» **Material for this task**
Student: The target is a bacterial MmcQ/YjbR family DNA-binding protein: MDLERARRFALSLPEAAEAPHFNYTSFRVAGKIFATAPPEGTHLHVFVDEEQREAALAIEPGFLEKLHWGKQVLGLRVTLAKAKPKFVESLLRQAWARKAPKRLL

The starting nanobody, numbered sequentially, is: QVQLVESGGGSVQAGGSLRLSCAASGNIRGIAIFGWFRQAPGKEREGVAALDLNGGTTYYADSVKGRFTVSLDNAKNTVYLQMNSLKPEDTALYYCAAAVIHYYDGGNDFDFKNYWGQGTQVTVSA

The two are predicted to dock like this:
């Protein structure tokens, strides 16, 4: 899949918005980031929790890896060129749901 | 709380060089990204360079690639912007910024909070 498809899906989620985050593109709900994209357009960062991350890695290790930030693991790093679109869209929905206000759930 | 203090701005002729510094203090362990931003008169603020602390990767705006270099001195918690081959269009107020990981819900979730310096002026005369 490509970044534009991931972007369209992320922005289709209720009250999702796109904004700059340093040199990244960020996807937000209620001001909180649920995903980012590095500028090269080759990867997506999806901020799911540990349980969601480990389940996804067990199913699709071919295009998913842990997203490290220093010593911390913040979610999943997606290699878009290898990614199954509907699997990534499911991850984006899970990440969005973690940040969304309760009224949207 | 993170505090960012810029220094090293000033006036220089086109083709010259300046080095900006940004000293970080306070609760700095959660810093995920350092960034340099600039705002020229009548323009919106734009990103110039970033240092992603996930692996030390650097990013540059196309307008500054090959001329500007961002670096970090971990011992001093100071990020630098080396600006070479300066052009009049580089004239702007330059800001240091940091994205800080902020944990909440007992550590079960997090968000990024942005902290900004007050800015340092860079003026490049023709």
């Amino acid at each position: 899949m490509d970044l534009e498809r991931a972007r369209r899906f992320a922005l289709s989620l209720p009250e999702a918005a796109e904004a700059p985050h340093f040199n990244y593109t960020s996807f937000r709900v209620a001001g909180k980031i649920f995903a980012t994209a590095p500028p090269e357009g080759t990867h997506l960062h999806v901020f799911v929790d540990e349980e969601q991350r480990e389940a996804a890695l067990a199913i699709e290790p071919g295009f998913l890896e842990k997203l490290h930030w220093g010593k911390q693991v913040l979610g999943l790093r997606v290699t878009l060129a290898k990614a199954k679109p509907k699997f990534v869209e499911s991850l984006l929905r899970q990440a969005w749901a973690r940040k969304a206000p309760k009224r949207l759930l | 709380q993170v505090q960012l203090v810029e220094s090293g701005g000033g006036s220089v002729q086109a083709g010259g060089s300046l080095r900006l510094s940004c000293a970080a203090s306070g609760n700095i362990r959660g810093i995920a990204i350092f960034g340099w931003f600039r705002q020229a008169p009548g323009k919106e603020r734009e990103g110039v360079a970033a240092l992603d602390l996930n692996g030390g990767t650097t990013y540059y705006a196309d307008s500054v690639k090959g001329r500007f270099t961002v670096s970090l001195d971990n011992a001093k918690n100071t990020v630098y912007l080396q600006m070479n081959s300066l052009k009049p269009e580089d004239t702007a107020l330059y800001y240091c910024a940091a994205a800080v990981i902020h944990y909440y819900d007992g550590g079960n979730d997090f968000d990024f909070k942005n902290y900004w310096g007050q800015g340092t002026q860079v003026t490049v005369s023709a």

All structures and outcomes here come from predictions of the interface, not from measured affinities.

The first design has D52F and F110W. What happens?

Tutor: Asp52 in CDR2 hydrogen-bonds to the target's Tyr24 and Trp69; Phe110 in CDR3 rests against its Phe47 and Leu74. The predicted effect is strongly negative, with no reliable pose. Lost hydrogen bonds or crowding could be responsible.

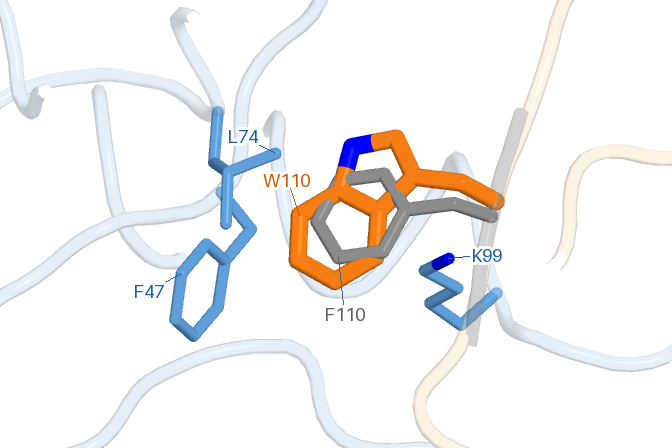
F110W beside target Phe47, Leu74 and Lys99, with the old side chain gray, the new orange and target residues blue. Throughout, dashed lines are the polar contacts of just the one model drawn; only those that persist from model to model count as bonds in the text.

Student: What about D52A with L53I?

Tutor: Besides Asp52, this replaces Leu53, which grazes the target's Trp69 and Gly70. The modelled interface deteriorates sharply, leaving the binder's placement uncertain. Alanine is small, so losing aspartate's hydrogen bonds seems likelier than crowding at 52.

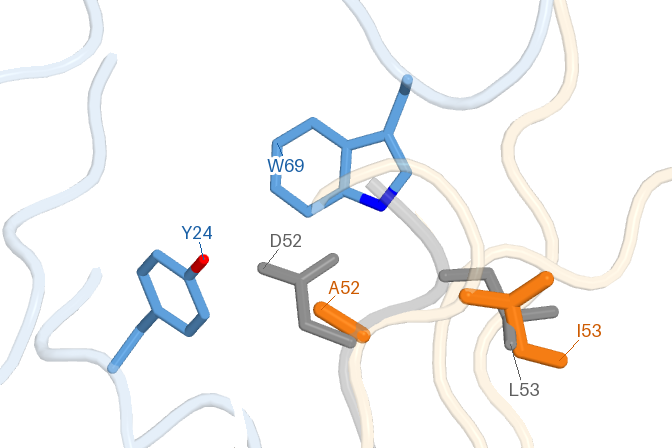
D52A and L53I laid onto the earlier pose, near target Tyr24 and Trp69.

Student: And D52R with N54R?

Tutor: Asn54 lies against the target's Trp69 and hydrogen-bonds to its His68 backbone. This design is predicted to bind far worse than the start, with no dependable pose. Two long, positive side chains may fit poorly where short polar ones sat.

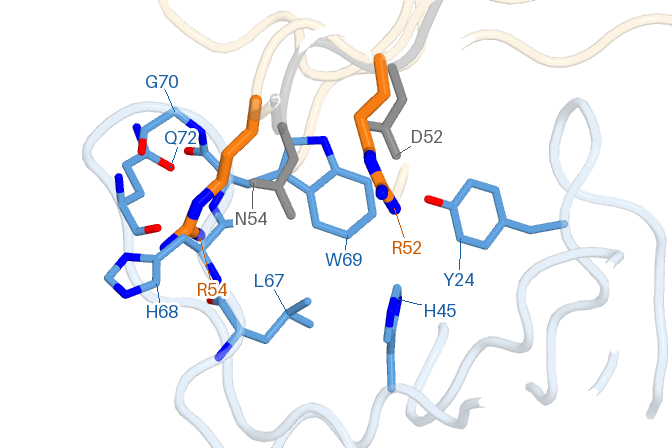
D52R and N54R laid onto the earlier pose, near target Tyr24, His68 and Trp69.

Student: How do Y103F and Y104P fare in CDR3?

» **Task instructions**
Beginning at the line that contains "D52A and L53I", transcribe it and every later line through the last line of the data above, exactly, and drop the pictures.

» **Answer box**
D52A and L53I laid onto the earlier pose, near target Tyr24 and Trp69.

Student: And D52R with N54R?

Tutor: Asn54 lies against the target's Trp69 and hydrogen-bonds to its His68 backbone. This design is predicted to bind far worse than the start, with no dependable pose. Two long, positive side chains may fit poorly where short polar ones sat.

D52R and N54R laid onto the earlier pose, near target Tyr24, His68 and Trp69.

Student: How do Y103F and Y104P fare in CDR3?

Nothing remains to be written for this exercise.